On the downside, profitability must always remain cyclical. However, GKN’s management has consistently produced a better ROCE than its peers and has been quick to restructure any division where returns have been too low.
My final pick is the gambling company William Hill (LSE: WMH). The sector suffers from continuous government meddling,irrational changes in tax rules and few barriers to entry.
International expansion is also fraught with substantial risk, as several online gaming companies discovered to their horror in America. William Hill was relatively slow to recognise the permanent change that the internet has made to all gambling and which will slowly make the old betting shop redundant.
This mistake may have been because the company has an unusual record of appointing lifelong employees as senior managers. However, long-serving executives also have a
plus point: once policy is agreed, it is then implemented consistently.
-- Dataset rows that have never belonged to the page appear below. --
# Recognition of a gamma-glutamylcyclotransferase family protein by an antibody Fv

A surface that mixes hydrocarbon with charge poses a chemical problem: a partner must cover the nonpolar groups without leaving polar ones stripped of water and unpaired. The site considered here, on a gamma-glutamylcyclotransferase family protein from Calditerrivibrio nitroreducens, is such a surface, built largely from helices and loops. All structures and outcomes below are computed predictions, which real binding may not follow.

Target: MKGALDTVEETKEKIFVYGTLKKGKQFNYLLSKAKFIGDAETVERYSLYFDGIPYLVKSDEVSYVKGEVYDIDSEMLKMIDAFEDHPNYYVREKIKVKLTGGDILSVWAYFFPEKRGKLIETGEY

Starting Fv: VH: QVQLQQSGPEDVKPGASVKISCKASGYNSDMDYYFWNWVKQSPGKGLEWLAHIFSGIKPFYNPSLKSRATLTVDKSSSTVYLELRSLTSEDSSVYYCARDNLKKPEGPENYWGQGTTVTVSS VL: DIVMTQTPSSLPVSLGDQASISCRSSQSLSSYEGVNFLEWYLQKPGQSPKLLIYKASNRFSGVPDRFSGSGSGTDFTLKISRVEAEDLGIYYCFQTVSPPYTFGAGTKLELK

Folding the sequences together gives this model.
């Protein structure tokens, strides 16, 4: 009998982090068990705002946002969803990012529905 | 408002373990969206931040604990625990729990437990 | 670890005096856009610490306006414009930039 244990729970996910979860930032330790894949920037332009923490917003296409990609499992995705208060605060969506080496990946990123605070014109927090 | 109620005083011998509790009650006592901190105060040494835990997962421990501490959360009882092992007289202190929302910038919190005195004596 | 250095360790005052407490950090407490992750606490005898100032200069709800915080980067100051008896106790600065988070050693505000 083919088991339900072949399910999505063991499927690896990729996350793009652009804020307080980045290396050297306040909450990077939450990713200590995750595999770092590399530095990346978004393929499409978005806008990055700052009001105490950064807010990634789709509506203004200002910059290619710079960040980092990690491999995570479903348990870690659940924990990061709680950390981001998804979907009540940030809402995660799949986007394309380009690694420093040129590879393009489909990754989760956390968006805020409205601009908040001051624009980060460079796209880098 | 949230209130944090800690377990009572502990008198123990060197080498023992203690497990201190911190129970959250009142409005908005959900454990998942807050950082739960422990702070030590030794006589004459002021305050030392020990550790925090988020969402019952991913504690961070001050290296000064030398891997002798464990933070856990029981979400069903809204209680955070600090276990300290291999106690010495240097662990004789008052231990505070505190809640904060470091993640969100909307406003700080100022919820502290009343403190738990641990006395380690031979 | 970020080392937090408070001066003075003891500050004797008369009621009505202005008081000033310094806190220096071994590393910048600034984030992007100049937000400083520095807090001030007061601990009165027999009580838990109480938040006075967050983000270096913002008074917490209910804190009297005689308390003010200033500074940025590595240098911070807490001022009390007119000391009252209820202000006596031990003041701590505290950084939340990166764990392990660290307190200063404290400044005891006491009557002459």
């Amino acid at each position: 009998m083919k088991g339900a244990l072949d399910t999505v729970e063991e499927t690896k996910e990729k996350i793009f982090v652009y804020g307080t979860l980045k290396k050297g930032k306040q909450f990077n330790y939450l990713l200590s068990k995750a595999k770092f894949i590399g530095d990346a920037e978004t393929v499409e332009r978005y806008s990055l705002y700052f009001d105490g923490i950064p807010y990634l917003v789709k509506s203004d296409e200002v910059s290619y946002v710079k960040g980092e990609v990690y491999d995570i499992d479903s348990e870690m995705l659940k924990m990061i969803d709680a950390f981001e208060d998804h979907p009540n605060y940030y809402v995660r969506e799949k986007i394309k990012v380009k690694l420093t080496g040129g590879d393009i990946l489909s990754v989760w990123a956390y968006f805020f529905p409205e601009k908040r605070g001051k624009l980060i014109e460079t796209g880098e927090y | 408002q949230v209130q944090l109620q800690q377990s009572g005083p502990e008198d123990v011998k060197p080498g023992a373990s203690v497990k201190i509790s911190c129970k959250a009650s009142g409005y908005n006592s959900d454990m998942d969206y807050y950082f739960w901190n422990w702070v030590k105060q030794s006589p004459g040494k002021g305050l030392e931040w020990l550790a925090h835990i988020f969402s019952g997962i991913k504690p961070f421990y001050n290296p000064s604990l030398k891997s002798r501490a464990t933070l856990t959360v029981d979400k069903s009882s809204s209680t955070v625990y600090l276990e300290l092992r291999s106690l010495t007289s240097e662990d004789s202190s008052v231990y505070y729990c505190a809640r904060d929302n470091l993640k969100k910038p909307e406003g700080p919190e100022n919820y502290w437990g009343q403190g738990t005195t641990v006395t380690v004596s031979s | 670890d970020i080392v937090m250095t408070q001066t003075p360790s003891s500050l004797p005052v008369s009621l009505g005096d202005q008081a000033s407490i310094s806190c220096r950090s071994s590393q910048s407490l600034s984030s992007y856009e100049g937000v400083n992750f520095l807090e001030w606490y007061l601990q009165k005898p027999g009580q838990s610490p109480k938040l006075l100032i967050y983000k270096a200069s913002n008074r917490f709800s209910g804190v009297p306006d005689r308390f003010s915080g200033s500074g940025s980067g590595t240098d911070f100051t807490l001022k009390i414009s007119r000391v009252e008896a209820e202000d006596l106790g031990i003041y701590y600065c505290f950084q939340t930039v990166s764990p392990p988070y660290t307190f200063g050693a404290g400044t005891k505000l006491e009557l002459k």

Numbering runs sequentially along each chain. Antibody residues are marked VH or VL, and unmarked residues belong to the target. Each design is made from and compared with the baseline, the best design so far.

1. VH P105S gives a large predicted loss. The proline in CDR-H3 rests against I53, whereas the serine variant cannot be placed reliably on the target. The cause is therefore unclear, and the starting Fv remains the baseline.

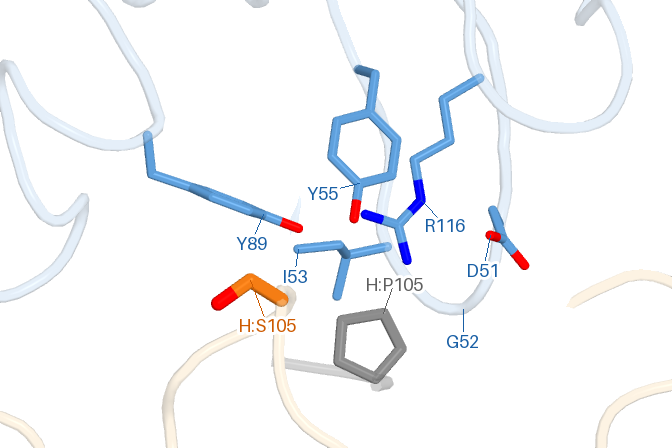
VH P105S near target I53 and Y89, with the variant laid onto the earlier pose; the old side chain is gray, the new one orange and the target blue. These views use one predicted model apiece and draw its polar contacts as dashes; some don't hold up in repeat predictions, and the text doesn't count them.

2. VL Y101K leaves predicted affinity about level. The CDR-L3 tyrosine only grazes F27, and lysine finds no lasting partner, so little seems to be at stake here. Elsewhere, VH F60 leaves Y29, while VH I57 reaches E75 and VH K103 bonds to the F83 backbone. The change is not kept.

Hence the recent results showed nearly 40% of revenue was from online betting, while international expansion (William Hill is now present in nine countries) means dependency on the UK is diminishing. Five-year operating margins are significantly better than the industry, and on a multiple of 13 times and a yield of 3.5%, William Hill offers good value.
• Jonathan Compton was until recently MD at Bedlam Asset Management and has spent 30 years in fund management, stockbroking and corporate finance.